What the task asks. Copy out each line of the entries where the word "EVQLVESGGGLVQPGGSLRLSCAASGFWVRFLSVGWFRQAPGQEREFVALIEGPEGRTDYSDSAKGRFTISRDNAKNTVYLQMNSLKPEDTGVYFCAAVYHRTTVREPEEFDYWGQGTQVTVSS" is present.

Collected data entries:
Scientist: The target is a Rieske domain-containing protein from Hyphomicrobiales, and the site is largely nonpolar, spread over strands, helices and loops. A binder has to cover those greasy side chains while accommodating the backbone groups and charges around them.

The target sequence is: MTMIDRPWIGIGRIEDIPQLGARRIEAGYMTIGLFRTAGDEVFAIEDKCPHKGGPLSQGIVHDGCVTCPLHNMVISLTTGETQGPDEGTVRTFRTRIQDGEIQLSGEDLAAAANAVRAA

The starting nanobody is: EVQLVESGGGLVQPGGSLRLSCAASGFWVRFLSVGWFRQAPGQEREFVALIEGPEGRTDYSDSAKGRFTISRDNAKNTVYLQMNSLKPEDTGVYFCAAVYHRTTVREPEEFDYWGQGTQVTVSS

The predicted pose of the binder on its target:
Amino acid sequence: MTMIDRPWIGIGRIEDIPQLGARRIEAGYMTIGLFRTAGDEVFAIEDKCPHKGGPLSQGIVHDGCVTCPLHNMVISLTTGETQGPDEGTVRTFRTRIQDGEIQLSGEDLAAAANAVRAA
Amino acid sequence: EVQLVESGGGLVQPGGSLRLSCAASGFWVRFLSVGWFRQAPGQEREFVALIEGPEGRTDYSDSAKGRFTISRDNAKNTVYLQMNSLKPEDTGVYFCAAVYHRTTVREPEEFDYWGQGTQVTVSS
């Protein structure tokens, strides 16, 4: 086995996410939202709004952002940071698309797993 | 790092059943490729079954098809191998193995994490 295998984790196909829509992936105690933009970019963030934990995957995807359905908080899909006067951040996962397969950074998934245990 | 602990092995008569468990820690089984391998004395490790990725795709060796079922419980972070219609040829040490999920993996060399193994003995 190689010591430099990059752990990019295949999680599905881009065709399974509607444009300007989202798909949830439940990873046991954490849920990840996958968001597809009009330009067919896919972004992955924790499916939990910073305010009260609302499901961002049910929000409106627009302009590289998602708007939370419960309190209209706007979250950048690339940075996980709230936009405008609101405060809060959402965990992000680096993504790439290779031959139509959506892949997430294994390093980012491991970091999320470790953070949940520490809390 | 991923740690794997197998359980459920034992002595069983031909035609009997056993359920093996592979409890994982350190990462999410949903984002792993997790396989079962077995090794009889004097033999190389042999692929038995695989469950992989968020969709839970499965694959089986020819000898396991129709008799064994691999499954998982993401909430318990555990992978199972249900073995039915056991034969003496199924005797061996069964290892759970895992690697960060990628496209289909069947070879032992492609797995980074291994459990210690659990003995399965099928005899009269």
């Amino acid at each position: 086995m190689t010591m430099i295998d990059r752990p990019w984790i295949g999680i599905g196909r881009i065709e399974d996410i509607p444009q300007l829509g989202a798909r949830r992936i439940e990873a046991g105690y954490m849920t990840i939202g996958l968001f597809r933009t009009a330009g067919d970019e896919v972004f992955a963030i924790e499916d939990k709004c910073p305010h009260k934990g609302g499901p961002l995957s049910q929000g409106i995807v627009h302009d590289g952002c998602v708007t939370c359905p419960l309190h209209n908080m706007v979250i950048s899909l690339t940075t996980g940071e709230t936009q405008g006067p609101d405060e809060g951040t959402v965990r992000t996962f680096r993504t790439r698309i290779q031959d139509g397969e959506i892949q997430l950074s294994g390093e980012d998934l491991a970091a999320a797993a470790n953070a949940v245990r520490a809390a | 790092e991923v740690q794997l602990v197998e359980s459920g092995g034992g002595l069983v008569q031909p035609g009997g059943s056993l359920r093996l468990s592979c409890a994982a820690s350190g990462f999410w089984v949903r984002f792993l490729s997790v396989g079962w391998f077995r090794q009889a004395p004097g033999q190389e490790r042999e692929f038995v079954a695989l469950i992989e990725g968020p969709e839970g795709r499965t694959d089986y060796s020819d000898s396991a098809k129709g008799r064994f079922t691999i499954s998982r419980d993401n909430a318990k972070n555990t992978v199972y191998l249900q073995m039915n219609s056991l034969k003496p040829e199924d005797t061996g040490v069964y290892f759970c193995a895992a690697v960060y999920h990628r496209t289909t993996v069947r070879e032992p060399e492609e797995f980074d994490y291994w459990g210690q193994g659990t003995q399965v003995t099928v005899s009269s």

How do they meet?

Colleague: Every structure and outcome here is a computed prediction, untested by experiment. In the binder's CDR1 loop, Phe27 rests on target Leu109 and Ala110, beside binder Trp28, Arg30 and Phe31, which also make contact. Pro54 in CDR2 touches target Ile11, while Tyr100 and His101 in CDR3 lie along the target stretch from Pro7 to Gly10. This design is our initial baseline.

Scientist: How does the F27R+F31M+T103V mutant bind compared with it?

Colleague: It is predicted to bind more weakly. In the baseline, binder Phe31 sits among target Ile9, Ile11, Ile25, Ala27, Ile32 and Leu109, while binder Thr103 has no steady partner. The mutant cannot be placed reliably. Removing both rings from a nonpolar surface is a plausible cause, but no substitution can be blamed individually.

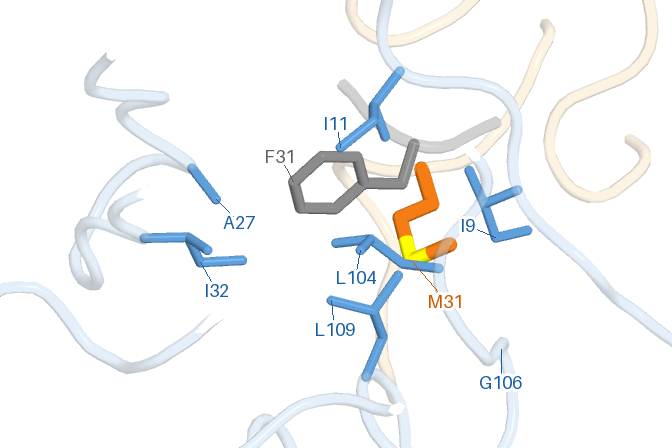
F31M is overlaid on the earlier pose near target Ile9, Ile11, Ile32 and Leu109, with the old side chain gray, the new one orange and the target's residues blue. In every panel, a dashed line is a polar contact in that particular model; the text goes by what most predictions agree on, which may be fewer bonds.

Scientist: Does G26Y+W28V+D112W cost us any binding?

Solution for this problem.
The starting nanobody is: EVQLVESGGGLVQPGGSLRLSCAASGFWVRFLSVGWFRQAPGQEREFVALIEGPEGRTDYSDSAKGRFTISRDNAKNTVYLQMNSLKPEDTGVYFCAAVYHRTTVREPEEFDYWGQGTQVTVSS
Amino acid sequence: EVQLVESGGGLVQPGGSLRLSCAASGFWVRFLSVGWFRQAPGQEREFVALIEGPEGRTDYSDSAKGRFTISRDNAKNTVYLQMNSLKPEDTGVYFCAAVYHRTTVREPEEFDYWGQGTQVTVSS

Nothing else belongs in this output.